[Raw data Boundary: Start]

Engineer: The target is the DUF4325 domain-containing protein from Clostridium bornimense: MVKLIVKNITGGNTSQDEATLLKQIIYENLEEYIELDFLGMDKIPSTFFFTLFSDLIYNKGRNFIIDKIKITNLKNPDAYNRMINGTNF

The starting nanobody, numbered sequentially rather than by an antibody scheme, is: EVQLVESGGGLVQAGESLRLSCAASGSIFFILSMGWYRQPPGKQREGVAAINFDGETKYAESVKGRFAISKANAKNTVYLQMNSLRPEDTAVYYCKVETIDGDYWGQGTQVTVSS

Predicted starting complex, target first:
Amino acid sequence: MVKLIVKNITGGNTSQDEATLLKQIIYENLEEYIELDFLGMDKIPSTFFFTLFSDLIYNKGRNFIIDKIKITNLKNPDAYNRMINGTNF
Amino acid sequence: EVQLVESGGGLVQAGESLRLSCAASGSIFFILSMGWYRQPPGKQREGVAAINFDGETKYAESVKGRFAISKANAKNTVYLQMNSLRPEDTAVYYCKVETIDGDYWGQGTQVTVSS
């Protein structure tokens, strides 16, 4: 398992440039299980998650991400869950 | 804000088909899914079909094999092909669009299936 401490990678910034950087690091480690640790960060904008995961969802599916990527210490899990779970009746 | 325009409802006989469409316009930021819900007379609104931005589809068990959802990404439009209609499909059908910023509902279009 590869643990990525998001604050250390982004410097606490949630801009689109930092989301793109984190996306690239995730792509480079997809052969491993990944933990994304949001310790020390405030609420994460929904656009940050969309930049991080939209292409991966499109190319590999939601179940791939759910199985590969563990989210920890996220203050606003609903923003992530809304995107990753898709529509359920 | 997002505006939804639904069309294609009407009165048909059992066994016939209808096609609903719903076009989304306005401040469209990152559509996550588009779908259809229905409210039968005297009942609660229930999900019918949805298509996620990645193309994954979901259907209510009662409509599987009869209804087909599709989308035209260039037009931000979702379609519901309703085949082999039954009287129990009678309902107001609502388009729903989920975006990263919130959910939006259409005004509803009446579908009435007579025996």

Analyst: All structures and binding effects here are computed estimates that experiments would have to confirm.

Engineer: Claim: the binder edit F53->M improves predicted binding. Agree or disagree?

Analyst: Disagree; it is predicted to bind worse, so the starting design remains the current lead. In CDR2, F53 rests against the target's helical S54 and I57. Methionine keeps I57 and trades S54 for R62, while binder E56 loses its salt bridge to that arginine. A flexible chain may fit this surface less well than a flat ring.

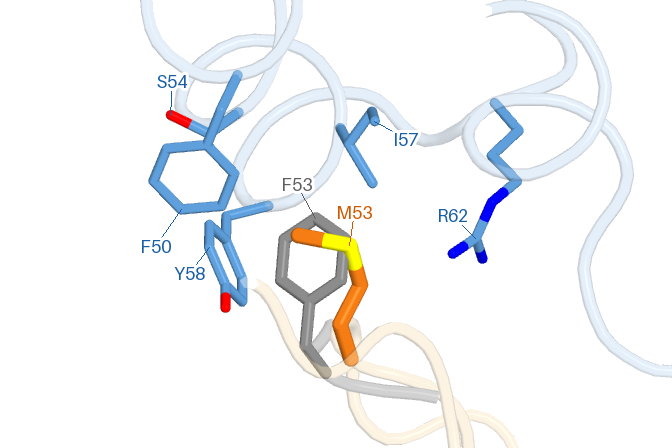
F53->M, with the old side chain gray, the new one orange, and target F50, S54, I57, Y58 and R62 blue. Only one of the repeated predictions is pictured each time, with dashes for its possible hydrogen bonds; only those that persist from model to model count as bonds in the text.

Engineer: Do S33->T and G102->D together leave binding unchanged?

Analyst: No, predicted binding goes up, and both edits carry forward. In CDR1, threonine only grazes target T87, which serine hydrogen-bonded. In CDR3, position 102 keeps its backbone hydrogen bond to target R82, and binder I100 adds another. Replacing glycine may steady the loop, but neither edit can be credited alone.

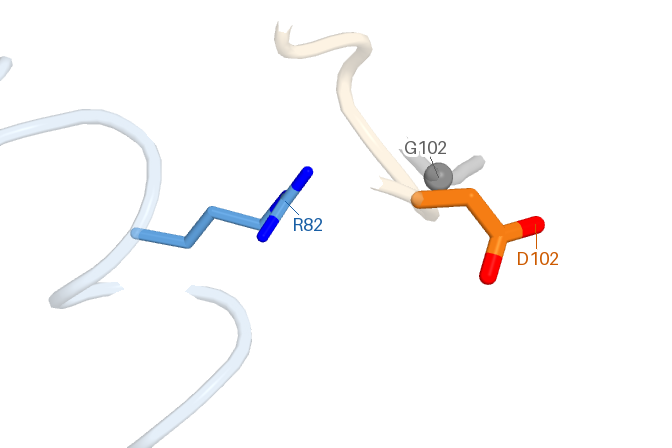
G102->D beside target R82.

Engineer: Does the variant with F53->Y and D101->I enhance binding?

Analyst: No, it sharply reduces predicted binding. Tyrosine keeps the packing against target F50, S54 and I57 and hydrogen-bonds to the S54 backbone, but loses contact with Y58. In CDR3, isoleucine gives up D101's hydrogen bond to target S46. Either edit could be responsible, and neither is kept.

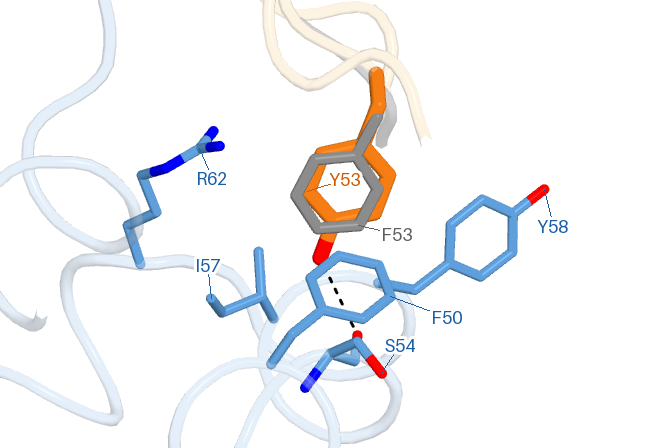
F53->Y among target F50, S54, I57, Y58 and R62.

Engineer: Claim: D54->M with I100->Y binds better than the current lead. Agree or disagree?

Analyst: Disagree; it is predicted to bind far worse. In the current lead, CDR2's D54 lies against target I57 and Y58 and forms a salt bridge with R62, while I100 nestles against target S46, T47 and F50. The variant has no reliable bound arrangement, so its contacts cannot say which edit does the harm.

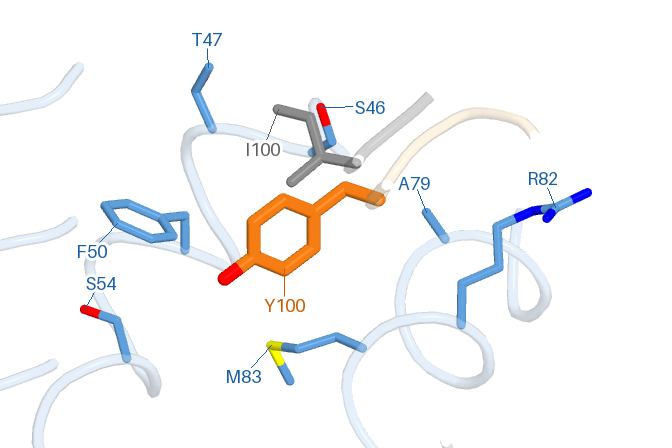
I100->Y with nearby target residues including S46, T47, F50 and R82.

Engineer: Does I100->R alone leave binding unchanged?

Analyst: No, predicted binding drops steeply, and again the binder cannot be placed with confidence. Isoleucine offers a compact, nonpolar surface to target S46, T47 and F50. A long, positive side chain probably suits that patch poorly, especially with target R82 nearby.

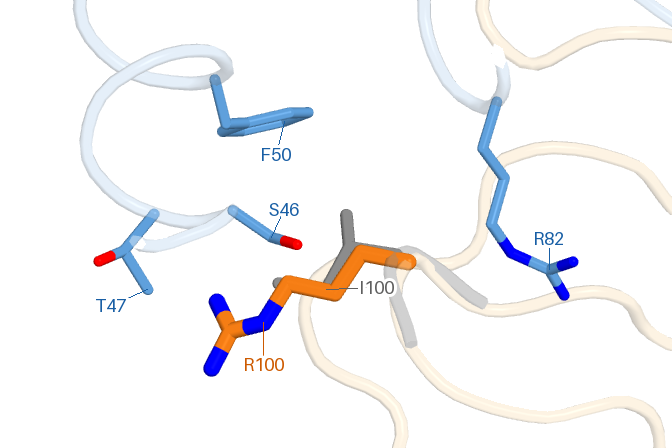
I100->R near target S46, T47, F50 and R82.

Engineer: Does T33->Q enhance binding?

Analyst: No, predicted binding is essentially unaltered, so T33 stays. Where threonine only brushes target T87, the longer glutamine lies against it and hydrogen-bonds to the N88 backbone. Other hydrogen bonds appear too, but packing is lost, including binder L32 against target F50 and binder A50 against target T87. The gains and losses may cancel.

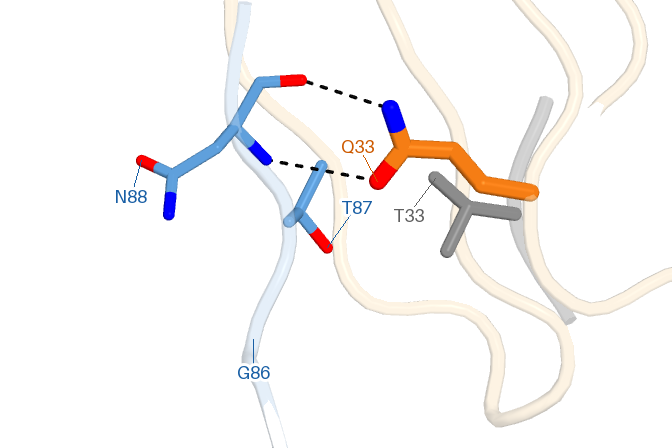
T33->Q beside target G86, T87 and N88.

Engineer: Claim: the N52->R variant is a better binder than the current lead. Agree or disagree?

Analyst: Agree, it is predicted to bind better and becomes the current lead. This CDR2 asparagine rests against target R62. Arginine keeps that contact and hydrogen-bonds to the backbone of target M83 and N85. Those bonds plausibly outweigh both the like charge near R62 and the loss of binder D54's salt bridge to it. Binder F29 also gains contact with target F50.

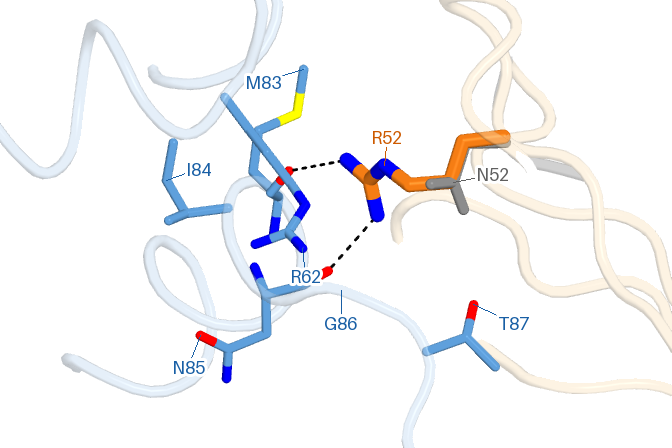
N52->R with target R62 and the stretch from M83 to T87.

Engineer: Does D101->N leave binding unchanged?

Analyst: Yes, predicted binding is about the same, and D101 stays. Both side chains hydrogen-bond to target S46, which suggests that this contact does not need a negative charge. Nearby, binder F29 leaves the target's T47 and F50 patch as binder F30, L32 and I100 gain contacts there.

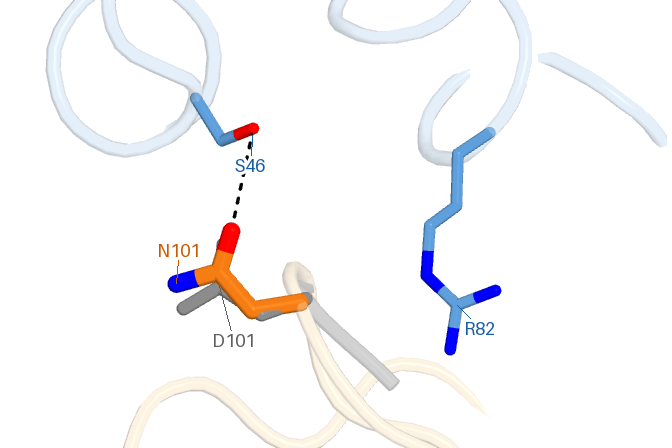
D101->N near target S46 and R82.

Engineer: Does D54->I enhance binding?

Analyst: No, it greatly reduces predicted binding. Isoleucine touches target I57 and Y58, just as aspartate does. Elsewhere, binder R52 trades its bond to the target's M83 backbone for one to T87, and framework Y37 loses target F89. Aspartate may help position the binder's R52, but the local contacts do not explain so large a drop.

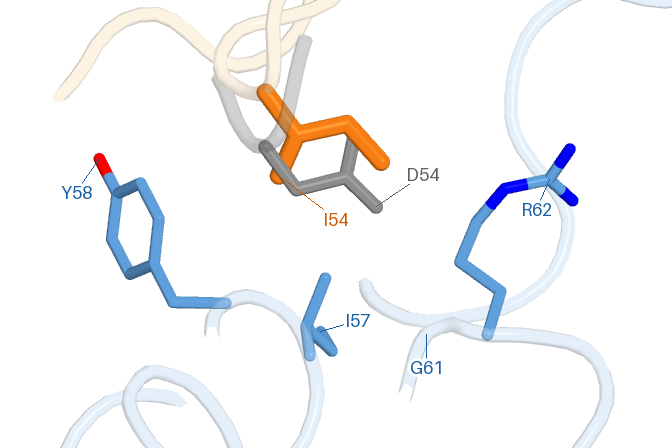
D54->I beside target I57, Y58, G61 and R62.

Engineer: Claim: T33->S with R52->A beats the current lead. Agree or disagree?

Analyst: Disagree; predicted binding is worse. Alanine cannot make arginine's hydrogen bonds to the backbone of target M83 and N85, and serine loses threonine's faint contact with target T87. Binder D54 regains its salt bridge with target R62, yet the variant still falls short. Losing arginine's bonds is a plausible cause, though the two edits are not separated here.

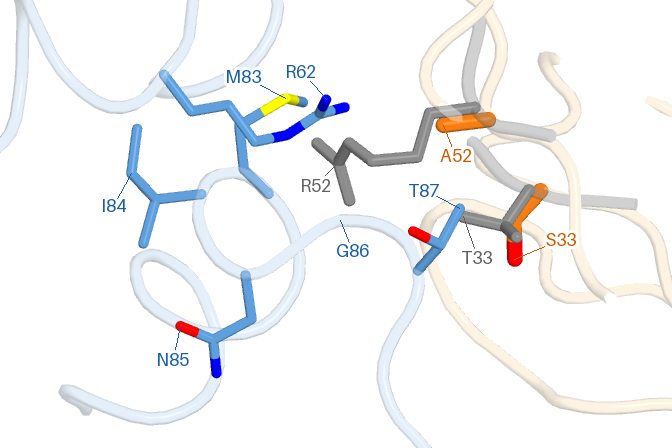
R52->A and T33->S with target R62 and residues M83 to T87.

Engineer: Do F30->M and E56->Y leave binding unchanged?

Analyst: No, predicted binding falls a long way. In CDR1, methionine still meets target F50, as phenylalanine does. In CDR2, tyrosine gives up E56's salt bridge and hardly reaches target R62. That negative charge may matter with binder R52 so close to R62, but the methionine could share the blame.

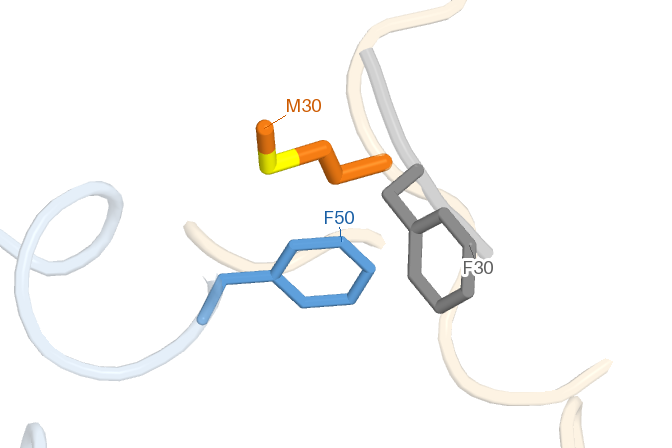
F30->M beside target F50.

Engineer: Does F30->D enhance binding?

[Raw data Boundary: End]

◆ **Prompt**
Across the data, tally the lines containing "gives" and give back the number alone.

◆ **Answer to this exercise**
2